こうした戦略から、XS650は大幅なモデルチェンジを受け、車名を「ヤマハスポーツ TX650」として1973年10月に登場しました。

1973年10月発行のカタログ

ヘルメットはフルフェイスタイプに変わりました。

バーチカルツインエンジン搭載のネオクラシックな大型車として、多気筒路線の他社に対して明確な意思表示をしました。

タンクは12.5リットルから15リットルへと大型化。

エンジンは、キャブレターやエキゾーストマフラーなどの変更により、鼓動感や独特な味わいを
追求。フレームは新規開発により剛性を高めるなど、総合性能を向上させています。

TX650は、2年後の1975年9月に大幅な改良を受けます。

騒音規制や排出ガス低減の対応と、さらなる操縦安定性の向上が図られました。

1975年9月発行のカタログ

表4ではスペックと性能曲線を掲載しています。

エキゾーストマフラーを連結式とし、静粛性を向上させました。

エンジンは、連結式のツインキャブレターや、連結式としたエキゾーストマフラーなどの採用によって、より静粛性に優れた仕様としました。
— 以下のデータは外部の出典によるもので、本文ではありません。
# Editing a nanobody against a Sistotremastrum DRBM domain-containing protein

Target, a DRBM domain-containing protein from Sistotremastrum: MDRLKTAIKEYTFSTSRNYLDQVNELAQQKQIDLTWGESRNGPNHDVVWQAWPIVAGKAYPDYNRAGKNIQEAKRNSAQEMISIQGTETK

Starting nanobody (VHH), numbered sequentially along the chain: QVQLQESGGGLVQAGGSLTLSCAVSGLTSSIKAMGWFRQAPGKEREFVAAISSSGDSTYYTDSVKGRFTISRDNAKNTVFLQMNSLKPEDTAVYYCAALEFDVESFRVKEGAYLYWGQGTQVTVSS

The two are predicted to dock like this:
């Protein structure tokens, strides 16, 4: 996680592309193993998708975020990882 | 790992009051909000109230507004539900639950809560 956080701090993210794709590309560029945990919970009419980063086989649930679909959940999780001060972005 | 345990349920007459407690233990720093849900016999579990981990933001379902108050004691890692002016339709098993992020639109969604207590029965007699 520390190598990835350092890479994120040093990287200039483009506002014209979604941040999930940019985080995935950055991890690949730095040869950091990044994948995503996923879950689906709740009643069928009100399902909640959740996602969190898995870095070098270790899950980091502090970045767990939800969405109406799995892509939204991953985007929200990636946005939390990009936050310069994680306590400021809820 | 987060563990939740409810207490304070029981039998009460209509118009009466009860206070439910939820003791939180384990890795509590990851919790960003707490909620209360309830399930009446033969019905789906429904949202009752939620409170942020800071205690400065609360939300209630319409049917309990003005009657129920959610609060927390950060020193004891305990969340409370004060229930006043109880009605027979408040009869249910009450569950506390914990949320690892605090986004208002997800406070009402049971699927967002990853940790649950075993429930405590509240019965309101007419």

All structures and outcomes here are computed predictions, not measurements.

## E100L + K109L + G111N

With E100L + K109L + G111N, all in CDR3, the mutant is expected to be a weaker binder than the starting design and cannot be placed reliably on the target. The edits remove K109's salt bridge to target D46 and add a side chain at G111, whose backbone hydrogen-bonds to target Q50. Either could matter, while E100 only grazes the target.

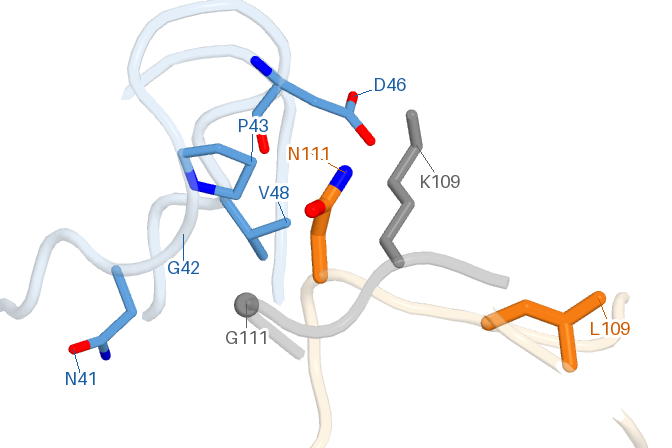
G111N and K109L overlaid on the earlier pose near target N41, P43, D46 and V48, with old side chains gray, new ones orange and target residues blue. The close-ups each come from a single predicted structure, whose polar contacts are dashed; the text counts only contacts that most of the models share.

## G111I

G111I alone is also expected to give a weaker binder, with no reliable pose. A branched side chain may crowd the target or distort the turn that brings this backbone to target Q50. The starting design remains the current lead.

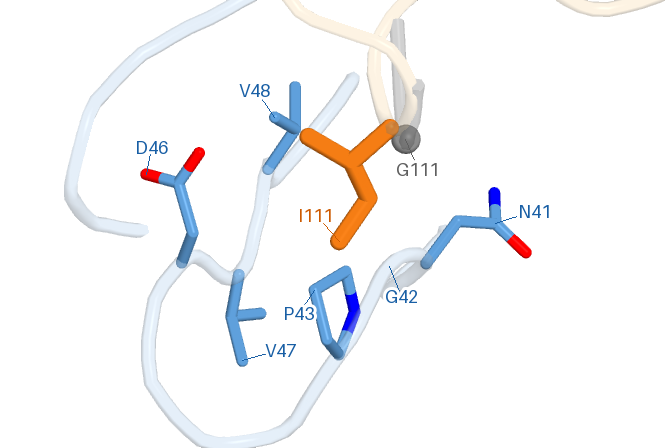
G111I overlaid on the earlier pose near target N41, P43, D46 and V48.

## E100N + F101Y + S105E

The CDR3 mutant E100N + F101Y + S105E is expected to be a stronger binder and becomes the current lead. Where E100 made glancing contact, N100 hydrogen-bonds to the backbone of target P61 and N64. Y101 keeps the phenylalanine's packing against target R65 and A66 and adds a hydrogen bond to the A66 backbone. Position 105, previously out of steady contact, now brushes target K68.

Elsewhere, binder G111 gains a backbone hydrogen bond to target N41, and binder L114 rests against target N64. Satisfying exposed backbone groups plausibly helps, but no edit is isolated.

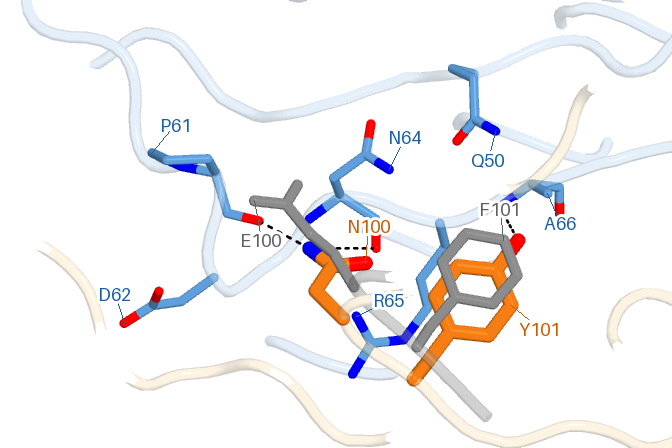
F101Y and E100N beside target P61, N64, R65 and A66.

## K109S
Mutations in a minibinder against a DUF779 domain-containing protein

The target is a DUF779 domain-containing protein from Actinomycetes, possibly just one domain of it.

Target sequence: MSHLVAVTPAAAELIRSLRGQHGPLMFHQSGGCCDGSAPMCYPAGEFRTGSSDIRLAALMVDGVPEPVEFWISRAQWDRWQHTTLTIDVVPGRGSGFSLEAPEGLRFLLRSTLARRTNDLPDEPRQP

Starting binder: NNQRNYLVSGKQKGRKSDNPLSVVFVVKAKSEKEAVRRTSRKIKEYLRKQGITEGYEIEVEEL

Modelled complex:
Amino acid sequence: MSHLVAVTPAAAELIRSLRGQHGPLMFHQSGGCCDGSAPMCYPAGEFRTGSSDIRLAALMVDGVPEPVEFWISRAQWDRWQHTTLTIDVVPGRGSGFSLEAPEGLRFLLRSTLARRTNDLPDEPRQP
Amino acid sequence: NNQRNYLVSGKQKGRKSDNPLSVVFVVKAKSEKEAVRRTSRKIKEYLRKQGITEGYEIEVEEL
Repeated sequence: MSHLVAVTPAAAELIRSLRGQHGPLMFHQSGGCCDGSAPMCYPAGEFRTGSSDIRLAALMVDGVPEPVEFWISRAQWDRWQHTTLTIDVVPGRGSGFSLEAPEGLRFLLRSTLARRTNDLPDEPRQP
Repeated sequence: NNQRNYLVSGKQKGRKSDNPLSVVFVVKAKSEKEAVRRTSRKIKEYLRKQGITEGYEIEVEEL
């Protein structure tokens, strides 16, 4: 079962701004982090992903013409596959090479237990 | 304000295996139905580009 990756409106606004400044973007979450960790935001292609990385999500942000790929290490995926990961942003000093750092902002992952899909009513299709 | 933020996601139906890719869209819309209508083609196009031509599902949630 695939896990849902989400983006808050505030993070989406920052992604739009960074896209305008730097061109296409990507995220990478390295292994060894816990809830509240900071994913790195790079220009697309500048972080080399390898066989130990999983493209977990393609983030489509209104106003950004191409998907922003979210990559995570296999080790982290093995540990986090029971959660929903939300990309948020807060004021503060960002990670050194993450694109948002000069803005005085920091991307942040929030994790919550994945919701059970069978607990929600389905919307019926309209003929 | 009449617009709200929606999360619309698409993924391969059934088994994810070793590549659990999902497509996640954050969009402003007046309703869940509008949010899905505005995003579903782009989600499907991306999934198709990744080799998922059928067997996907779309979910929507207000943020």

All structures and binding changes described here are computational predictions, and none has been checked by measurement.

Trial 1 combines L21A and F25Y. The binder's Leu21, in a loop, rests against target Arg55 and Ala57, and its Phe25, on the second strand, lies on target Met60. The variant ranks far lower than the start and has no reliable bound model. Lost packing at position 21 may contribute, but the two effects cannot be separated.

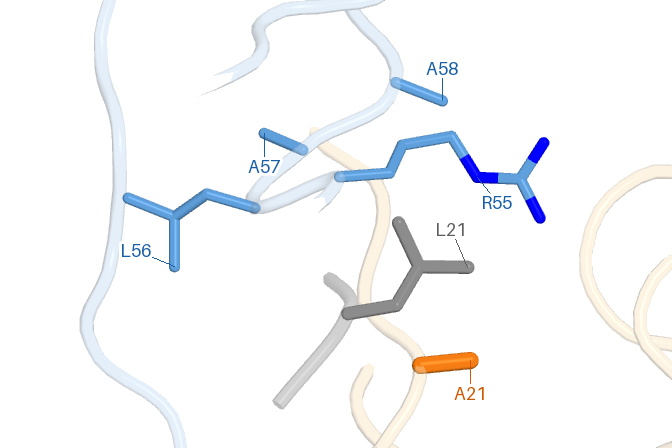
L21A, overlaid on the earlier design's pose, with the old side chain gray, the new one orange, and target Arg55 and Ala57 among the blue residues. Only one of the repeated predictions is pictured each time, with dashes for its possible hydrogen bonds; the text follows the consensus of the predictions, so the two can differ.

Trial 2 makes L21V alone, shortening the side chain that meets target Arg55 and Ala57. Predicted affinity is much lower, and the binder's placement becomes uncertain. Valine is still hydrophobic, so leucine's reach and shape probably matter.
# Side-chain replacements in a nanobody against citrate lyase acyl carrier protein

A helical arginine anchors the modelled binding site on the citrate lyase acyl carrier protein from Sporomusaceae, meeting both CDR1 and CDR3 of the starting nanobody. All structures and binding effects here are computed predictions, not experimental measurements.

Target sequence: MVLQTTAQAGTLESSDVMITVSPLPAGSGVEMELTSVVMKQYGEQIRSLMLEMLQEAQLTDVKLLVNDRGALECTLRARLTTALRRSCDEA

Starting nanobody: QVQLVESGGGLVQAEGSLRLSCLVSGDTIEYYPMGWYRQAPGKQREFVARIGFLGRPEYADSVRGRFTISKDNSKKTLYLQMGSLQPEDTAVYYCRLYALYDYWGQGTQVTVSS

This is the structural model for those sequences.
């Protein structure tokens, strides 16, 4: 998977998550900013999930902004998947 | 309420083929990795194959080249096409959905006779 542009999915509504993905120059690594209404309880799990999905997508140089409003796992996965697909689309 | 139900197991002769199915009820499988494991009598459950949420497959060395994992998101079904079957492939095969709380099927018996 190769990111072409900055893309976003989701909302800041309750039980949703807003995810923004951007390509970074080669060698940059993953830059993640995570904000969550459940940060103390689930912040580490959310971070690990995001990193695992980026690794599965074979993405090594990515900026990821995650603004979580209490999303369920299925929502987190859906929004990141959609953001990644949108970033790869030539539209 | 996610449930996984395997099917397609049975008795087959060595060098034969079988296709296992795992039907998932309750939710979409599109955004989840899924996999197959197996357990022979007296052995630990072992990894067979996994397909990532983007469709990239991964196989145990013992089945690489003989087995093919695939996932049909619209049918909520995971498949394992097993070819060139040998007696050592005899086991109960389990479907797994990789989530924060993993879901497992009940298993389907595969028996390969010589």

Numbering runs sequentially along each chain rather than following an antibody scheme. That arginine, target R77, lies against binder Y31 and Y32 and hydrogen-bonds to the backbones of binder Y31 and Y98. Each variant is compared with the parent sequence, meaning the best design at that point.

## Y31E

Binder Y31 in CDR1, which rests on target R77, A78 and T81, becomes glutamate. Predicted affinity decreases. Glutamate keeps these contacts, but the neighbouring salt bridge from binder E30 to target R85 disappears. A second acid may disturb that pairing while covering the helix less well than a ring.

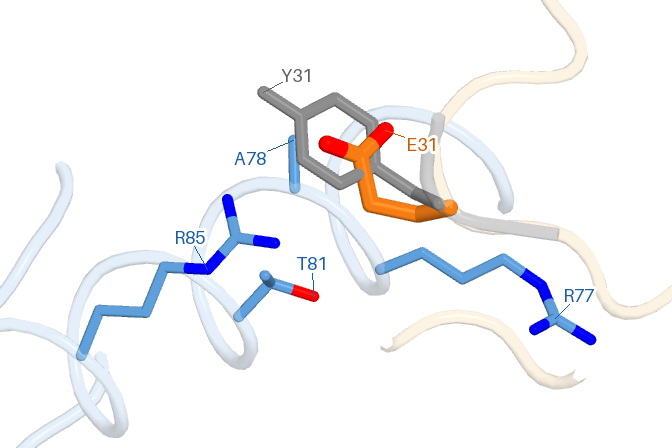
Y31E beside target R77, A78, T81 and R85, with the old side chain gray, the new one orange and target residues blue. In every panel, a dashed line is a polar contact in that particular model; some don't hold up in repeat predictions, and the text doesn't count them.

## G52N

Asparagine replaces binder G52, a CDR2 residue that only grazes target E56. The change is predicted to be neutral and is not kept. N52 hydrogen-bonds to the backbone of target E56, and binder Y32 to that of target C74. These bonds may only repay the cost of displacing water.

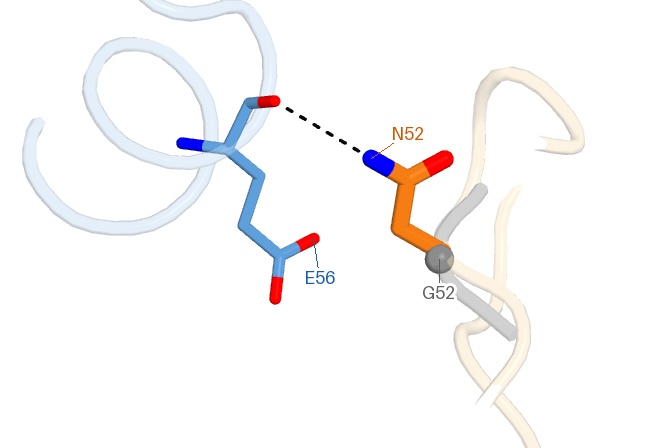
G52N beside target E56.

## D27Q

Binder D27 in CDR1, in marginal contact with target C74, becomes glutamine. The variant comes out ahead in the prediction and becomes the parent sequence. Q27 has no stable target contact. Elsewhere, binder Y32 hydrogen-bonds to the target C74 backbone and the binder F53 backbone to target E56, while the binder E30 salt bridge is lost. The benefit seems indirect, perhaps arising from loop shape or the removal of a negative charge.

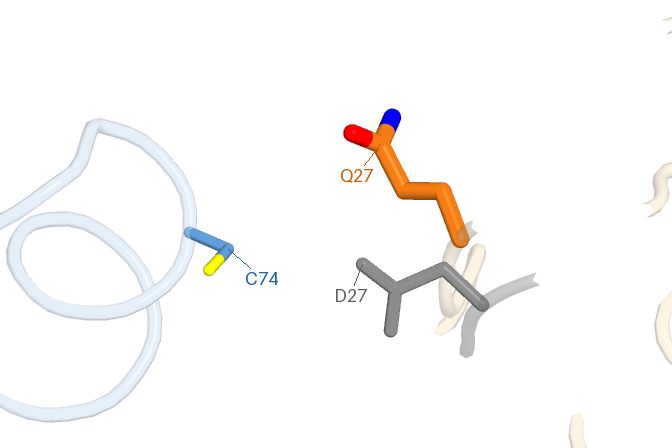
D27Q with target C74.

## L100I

フロントブレーキキャリバーの取付位置の変更などにより、操縦安定性向上に寄与しています。

XS650スペシャルとTX650の終焉

1978年3月、バーチカルツイン650ccのエンジンは、アメリカンスタイルのXS650スペシャルに搭載され新たな活躍の場を得ました。伝統的なこのエンジンは、最高出力や加速を重視したものではないため、性能第一主義が濃いロードスポーツカテゴリーでは地味な存在に
なりがちでした。

XS650スペシャルの誕生によって、バーチカルツインの鼓動感やゆったりとしたライディングに適した乗り味が広く支持されることになりました。

1978年 XS650スペシャル

TX650は、熟成を重ねながら1980年を最後に販売に終止符が打たれました。

1980年 TX650 最終モデル

ヤマハ初の4サイクルエンジン搭載の650XS1は、1970年から1980年の激動の10年の中で普遍的なモーターサイクルの美しさと乗りこなす楽しみを拡げました。

時代を超えて、現在もXS1シリーズを愛好する多くのファンがいることが、これを証明していると思います。